A vehicle’s overall gross weight rating (GVWR, or maximum safe weight) is defined in manufacturer’s specification documents; the calculation includes various factors such as the curb weight, maximum cargo weight, estimated passenger weight and any fitted equipment that might increase the GVW. The GVWR is fixed for each specific vehicle and doesn’t ever change, regardless of any modifications you or a garage may make.

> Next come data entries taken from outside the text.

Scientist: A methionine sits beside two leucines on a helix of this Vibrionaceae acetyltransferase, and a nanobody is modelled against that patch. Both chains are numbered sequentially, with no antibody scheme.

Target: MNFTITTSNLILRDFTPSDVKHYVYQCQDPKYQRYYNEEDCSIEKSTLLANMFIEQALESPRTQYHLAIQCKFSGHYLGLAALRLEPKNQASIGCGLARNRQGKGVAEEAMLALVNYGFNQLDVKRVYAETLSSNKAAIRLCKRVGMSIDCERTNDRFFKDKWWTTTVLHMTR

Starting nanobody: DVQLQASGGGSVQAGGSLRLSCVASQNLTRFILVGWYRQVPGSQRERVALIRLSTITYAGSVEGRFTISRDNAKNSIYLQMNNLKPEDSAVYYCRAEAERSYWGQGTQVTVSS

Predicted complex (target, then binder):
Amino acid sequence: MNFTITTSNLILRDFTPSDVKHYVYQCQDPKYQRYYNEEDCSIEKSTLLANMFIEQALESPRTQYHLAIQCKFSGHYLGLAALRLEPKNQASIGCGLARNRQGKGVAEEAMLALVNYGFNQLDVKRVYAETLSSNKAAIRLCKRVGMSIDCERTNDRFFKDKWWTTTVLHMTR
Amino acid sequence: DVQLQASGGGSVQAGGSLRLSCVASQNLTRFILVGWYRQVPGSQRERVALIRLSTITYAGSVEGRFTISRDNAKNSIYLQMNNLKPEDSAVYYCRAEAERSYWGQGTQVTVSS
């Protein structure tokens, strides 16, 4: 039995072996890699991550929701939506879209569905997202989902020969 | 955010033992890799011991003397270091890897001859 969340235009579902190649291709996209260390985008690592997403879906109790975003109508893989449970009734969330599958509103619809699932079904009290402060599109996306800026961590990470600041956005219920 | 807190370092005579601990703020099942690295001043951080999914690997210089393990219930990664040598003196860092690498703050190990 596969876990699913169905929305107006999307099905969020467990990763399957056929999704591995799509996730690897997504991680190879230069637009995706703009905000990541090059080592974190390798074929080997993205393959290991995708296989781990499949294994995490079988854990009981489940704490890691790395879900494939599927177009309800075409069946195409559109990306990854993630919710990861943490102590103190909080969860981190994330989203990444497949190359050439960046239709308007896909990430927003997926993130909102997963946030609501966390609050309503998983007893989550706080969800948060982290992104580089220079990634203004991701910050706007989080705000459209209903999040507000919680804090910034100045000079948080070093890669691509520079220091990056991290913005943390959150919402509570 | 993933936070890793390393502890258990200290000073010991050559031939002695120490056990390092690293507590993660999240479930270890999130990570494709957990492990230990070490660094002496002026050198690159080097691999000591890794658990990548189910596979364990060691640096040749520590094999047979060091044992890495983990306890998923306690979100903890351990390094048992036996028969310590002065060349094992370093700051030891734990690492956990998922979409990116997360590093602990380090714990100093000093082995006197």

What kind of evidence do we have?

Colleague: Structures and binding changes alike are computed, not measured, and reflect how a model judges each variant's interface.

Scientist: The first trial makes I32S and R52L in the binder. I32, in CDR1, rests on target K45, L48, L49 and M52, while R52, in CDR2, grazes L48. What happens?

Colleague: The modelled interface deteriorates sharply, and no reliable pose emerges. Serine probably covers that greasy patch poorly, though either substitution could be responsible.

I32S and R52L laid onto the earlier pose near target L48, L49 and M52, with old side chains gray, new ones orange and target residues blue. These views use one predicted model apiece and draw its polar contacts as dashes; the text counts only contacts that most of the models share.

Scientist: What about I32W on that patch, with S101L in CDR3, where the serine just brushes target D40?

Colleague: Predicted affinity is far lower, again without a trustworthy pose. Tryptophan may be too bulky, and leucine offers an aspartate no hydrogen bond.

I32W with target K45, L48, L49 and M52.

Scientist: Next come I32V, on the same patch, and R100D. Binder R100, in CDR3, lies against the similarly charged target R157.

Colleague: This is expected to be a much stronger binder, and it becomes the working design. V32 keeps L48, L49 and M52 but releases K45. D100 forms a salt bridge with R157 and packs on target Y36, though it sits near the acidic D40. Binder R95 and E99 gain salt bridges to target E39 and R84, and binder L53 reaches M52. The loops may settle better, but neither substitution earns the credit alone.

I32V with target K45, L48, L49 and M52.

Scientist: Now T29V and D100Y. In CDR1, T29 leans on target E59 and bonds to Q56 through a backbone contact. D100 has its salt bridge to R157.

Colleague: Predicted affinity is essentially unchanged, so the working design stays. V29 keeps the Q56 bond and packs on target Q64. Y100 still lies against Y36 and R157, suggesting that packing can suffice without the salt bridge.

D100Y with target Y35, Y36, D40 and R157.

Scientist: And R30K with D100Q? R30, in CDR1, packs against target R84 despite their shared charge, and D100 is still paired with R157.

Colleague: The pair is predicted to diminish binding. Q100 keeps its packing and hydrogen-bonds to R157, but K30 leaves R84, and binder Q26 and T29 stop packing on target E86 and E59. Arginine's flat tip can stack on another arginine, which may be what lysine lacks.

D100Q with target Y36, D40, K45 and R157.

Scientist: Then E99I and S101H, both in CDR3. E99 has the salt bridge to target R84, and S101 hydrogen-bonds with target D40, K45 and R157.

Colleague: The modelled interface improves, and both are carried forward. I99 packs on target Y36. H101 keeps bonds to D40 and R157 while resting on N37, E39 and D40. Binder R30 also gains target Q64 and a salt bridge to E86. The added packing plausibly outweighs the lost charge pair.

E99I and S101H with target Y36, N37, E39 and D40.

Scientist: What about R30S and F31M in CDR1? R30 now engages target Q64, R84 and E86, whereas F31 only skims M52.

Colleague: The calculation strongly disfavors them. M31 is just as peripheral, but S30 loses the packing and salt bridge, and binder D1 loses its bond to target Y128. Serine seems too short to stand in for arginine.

The GVWR for new and used vehicles can normally be found in various places which will include the owner’s manual. Goods wagons or vans will usually also show the value on a plate fitted to the vehicle or on a sticker fixed in a prominent place, such as the inside of a door or glovebox. For tractors and larger vehicles, it’s not uncommon to find another value known as the gross combination weight (GCW) listed on the plate or vehicle manual; this represents the total combined weight of the vehicle, an attached trailer and its load.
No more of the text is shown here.